MR.WARD: From a distance many years ago, I heard Martin Luther King mention that a monk had asked him to come out against the
Vietnam War and that he was nominating this monk for the Nobel Prize. And I had heard that before my wife introduced me to Thich
Nhat Hanh, and it was only during the middle of the retreat that the dots got connected for me.
MS. TIPPETT: Oh, in the early ’90s?
MR.WARD: In the early ’90s. Yeah.
MS. TIPPETT: That you realized that that was the monk?
MR.WARD: That was the monk.
MS. TIPPETT: Wow.
MR.WARD: And unequivocally, yes. Thay’s deep practice emerged in the midst of tremendous suffering of the war, and that’s a part to
me of his authenticity is if, as he’s able to be peaceful and graceful and kind — and I know some of the things he experienced in the war
because I also had family members in the war — but for him to be able to be that peaceful and that openhearted and that kind in the
midst of the suffering he experienced without denying the suffering, I think that’s a perfect model, pathway, through the African-
American experience into the full human experience.

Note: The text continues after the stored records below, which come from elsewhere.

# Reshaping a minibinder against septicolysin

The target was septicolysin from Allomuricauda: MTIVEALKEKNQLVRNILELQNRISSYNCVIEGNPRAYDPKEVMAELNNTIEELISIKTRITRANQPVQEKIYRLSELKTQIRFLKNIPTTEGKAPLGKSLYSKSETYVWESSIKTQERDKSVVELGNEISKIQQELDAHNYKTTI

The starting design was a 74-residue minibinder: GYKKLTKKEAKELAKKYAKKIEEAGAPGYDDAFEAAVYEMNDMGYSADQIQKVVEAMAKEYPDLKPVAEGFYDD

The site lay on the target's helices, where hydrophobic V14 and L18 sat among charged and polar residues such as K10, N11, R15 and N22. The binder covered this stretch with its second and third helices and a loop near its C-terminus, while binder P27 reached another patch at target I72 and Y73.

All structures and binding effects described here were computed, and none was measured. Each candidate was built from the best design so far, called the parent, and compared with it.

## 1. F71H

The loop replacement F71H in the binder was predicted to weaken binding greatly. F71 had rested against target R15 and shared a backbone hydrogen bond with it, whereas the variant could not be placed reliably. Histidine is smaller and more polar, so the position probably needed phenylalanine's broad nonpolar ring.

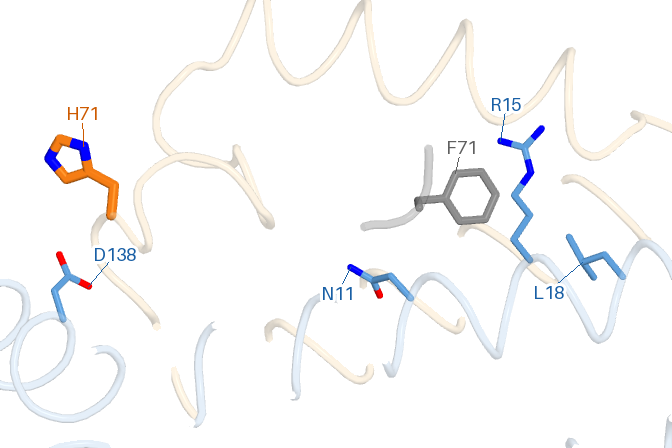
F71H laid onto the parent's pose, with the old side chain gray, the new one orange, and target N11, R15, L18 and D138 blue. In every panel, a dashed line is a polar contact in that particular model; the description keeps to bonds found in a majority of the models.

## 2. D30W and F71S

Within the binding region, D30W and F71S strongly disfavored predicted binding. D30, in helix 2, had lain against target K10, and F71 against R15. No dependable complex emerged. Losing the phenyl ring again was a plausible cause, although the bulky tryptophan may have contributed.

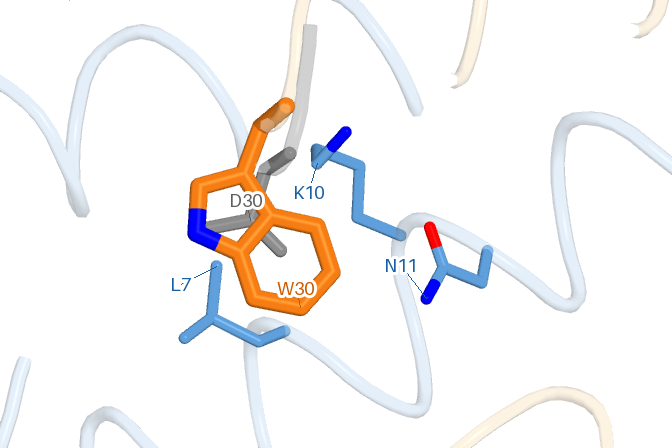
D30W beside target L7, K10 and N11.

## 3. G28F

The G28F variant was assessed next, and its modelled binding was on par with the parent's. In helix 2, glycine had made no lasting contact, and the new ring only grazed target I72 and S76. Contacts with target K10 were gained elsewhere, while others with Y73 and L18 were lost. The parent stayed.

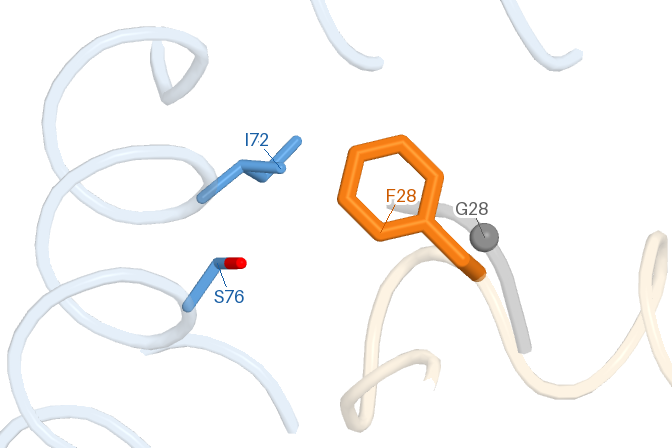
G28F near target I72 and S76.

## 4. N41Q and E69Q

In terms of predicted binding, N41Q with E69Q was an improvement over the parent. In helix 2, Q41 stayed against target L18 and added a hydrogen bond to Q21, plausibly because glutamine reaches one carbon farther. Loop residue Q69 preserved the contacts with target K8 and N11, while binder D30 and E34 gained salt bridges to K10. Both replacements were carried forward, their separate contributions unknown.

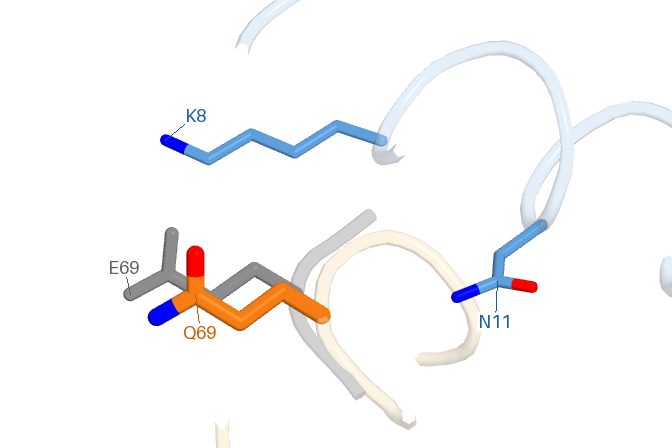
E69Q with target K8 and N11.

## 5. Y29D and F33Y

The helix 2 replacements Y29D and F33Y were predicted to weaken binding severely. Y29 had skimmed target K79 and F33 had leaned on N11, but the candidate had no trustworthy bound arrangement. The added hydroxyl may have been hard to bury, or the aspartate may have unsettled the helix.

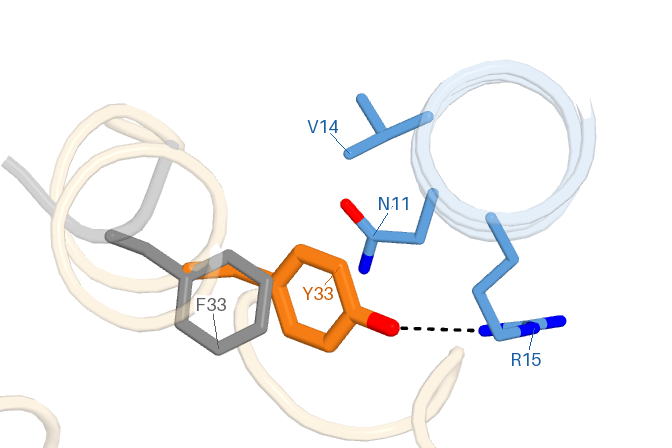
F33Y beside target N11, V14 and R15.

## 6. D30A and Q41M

MS. TIPPETT: A cynic would say, “Well, he can give these beautiful teachings about ending violence. And then there are these
individuals who come to a retreat like this who are clearly taking this seriously and taking this back to their lives, but they’re just drops in the ocean.”
MR.WARD: That is true. I am a drop in the ocean, but I’m also the ocean. I’m a drop in America, but I’m also America. Every pain, every
confusion, every good and every bad and every ugly of America is in me. And as I’m able to transform myself and heal myself and take
care of myself, I’m very conscious that I’m healing and transforming and taking care of America. Particularly I’m saying this for
American cynics, but this is also true globally. And so as we’re able, however small, however slowly, it’s for real.
MS. TIPPETT: Larry Ward lives in Asheville, North Carolina, where he’s co-director of the Lotus Institute devoted to the teachings of Thich Nhat Hanh.
The Venerable Thich Nhat Hanh makes his home at Plum Village in France.